Com a construção desse trecho de ligação entre a Atalaia e a Sarney sua paisagem natural foi profundamente ferida e as dunas, que compunham o cenário de fundo dos bares, cortadas criando uma visão depreciativa de Aruana até então conhecida, apenas, pelo ponto de vista da praia.

E o que antes era um paraíso passou à condição de estreita faixa de terra, expondo a precária situação sanitária dos bares dando início ao processo que culminaria com a demolição das palhoças existentes.

 

Mas houveram tentativas de resolução do problema. Em 2001 nós, da Ana Libório Arquitetos Associados, fomos contratados pela ASSOCIAÇÃO DE DONOS DE BARES DE ARUANA, para desenvolver um projeto que compatibilizasse os diversos interesses.

 

 

A equipe multidisciplinar composta por arquitetos ambientalistas, engenheiro sanitarista, historiador e sociólogo elaborou um estudo minuncioso que visava à preservação da paisagem natural e à sua recuperação ambiental minimizando o impacto sanitário da ocupação, porém preservando parte da pré-existência e alguns "cases" de sucesso como o Botequim.com e o Forró do Candeeiro. Empreendimentos de certa forma permitidos uma vez que nenhuma ocupação ilegal surge sem consentimento.

 

A singularidade e sua importância para a atividade turística em Aracaju, fazia de Aruana uma praia especial que requeria tratamento diferenciado na aplicação dos parâmetros urbanísticos, considerando ser a ocupação anterior à rodovia. Além do que o caráter social e a condição de pré-existência não poderiam ser ignorados num contexto de política de inclusão.

 

O projeto arquitetônico, discutido e aprovado por todos em reuniões plenárias promovidas pela associação, foi então apresentado aos representantes dos órgãos públicos para discussão em reunião com a participação da imprensa, políticos e formadores de opinião e, até hoje, me pergunto onde foi que a coisa desandou.
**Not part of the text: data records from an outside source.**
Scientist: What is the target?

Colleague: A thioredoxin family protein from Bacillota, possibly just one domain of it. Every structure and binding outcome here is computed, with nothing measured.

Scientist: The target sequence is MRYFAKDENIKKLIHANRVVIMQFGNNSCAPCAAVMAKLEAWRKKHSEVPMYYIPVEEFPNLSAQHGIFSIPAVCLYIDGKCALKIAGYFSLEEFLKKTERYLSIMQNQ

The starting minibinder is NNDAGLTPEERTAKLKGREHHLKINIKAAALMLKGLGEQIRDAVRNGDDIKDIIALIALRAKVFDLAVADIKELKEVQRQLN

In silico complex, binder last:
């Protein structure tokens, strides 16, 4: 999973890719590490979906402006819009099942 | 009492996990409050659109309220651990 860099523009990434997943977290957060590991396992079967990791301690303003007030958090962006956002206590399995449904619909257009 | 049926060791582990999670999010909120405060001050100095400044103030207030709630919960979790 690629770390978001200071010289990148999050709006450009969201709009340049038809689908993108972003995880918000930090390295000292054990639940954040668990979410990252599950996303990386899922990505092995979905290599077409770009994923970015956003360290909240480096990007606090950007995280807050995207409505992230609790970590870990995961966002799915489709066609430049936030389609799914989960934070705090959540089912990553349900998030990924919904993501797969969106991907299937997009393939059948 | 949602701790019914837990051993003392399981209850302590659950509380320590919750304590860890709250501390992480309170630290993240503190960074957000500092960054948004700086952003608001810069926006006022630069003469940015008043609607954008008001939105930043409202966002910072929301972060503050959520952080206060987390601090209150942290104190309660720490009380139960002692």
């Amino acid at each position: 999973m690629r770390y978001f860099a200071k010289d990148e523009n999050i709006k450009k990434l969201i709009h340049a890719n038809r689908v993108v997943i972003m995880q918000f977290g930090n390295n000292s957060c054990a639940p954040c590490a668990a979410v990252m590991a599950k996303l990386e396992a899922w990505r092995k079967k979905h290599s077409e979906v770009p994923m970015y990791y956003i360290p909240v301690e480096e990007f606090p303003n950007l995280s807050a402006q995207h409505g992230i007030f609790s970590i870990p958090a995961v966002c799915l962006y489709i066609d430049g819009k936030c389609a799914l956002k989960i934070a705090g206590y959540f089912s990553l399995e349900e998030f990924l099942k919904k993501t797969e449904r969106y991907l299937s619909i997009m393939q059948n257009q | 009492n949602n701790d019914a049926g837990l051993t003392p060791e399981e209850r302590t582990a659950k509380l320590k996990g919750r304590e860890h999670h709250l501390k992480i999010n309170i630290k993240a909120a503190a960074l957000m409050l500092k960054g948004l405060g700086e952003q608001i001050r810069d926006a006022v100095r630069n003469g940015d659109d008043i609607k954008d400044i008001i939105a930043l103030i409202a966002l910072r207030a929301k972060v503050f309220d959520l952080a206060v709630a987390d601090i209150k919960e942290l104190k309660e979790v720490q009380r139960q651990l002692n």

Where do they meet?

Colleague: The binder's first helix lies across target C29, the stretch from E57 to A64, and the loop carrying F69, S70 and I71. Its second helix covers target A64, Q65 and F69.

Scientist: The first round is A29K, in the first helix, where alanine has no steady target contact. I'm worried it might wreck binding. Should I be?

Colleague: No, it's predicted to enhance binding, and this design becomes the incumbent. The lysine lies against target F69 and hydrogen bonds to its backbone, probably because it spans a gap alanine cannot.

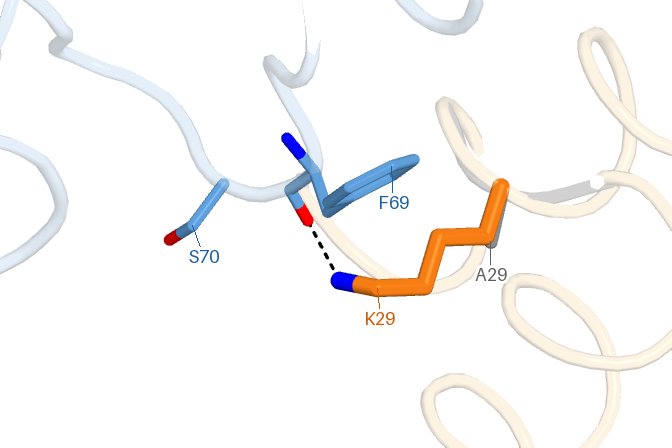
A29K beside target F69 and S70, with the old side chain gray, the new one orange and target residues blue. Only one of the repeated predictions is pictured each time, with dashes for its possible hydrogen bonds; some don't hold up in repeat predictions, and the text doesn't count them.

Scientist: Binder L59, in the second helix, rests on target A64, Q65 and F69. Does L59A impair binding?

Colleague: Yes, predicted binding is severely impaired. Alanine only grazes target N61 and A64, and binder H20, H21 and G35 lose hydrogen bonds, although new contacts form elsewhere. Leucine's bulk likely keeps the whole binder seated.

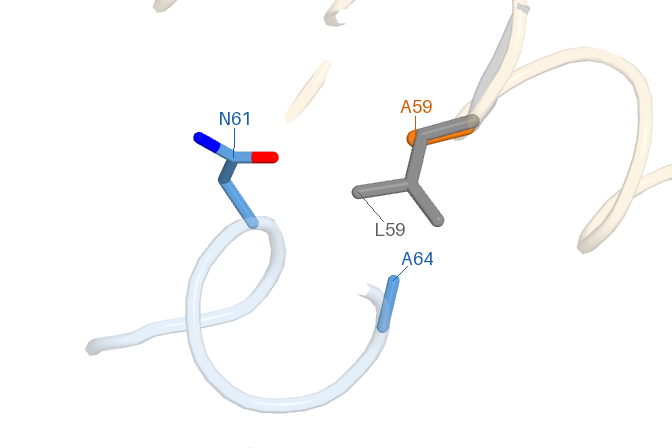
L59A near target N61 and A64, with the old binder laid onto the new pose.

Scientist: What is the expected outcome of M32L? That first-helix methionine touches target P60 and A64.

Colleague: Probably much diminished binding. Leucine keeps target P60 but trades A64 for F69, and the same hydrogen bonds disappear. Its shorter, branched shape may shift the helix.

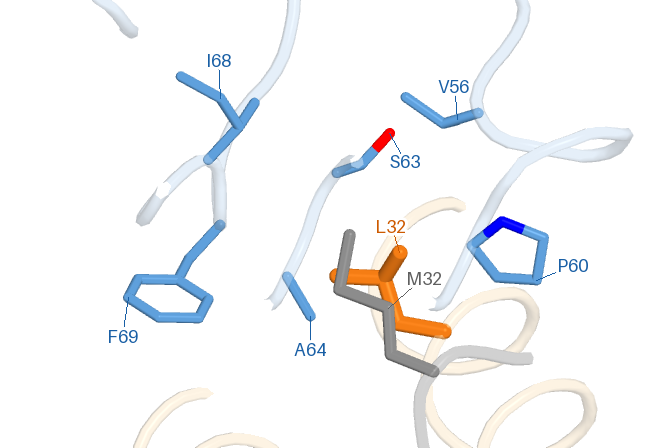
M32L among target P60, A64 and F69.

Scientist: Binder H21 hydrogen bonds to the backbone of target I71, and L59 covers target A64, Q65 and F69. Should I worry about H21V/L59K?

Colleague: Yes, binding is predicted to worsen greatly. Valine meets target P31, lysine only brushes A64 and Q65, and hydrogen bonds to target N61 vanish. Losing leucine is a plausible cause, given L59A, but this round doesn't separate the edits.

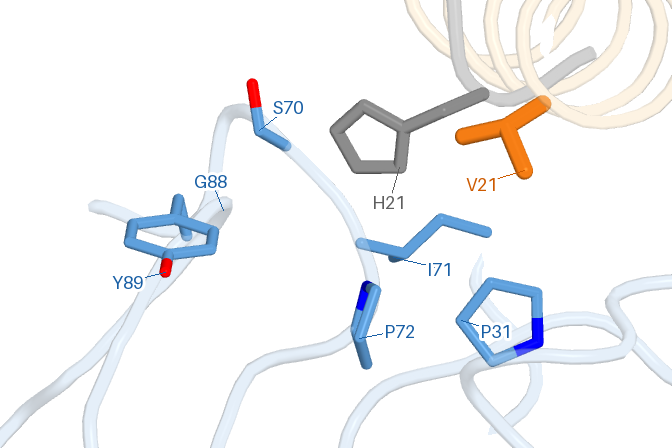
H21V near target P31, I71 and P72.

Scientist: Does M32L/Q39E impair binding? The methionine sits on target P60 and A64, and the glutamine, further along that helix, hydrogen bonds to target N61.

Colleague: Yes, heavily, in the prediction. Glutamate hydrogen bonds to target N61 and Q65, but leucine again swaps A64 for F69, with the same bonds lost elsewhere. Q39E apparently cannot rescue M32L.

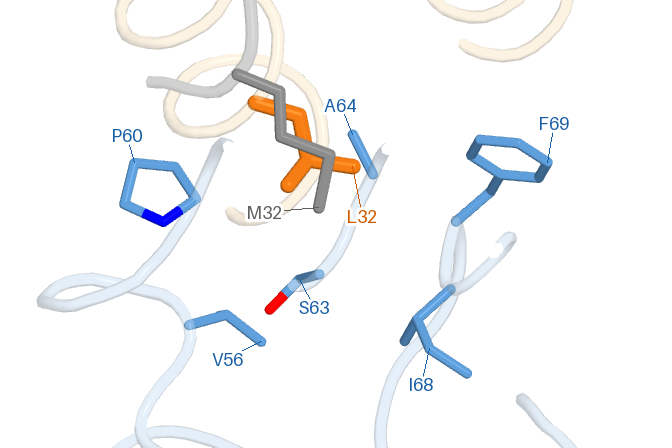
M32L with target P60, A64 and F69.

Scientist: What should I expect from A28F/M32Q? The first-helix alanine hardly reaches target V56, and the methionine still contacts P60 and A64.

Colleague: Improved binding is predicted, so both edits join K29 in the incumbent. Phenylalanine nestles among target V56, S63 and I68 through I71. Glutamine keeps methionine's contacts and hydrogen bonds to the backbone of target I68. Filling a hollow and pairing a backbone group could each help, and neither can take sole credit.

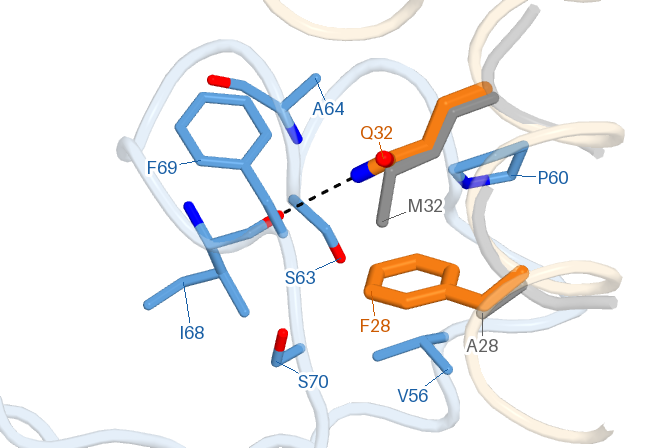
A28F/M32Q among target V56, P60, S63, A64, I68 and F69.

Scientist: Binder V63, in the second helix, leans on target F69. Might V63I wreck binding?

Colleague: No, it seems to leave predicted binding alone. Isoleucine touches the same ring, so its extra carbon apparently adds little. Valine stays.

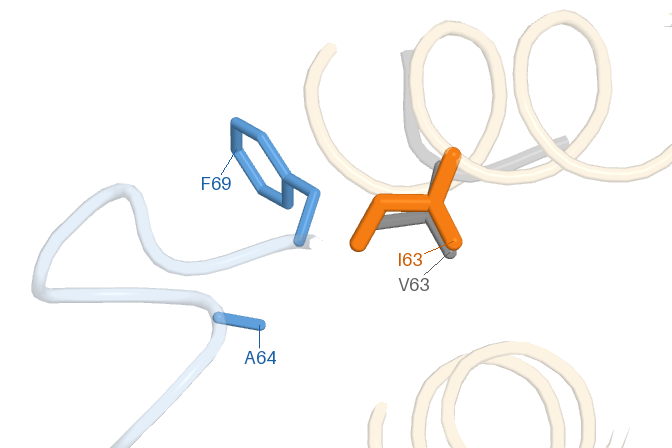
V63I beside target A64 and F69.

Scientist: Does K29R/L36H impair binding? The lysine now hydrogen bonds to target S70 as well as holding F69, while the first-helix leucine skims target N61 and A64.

Optou-se pelo confronto ou, talvez, quem sabe as notórias forças ocultas…

Só não tenho dúvidas que fizemos um trabalho profundo onde resgatávamos a arquitetura típica das praias sergipanas, anterior ao fenômeno “Orla”.

A tipologia construtiva foi exaustivamente estudada nos antigos bares de madeirit remanescentes na época, e a utilização de materiais regionais como palha, troncos de coqueiros, cordas e esteiras trançadas, com tecnologia construtiva local e execução em  mutirão daria viabilidade econômica e plasticidade ao conjunto.

Mas como a ninguém foi, ainda, proibido sonhar quem sabe não veremos, um dia, essa ideia erigida em alguma outra praia de Sergipe, num lugar onde preservação ambiental não seja apenas mero instrumento de retórica.

P.S.- Fotos do Bar Katmandu projetado pelos arquitetos Ana Libório & Gândar Jr e protótipo do que poderia ter sido a bela Praia de Aruana!

 

Redescobrindo Sergipe-Foto Ana Libório

 

 

  (Rocha, Osiris S./Costa, Otacílio T./ Fonseca Marçal R. da. “Aruana. Memorial Descritivo do Projeto”. Aracaju, 1975, pg. 02).

 

O texto acima se trata da opinião do autor e não representa o pensamento do Portal Infonet.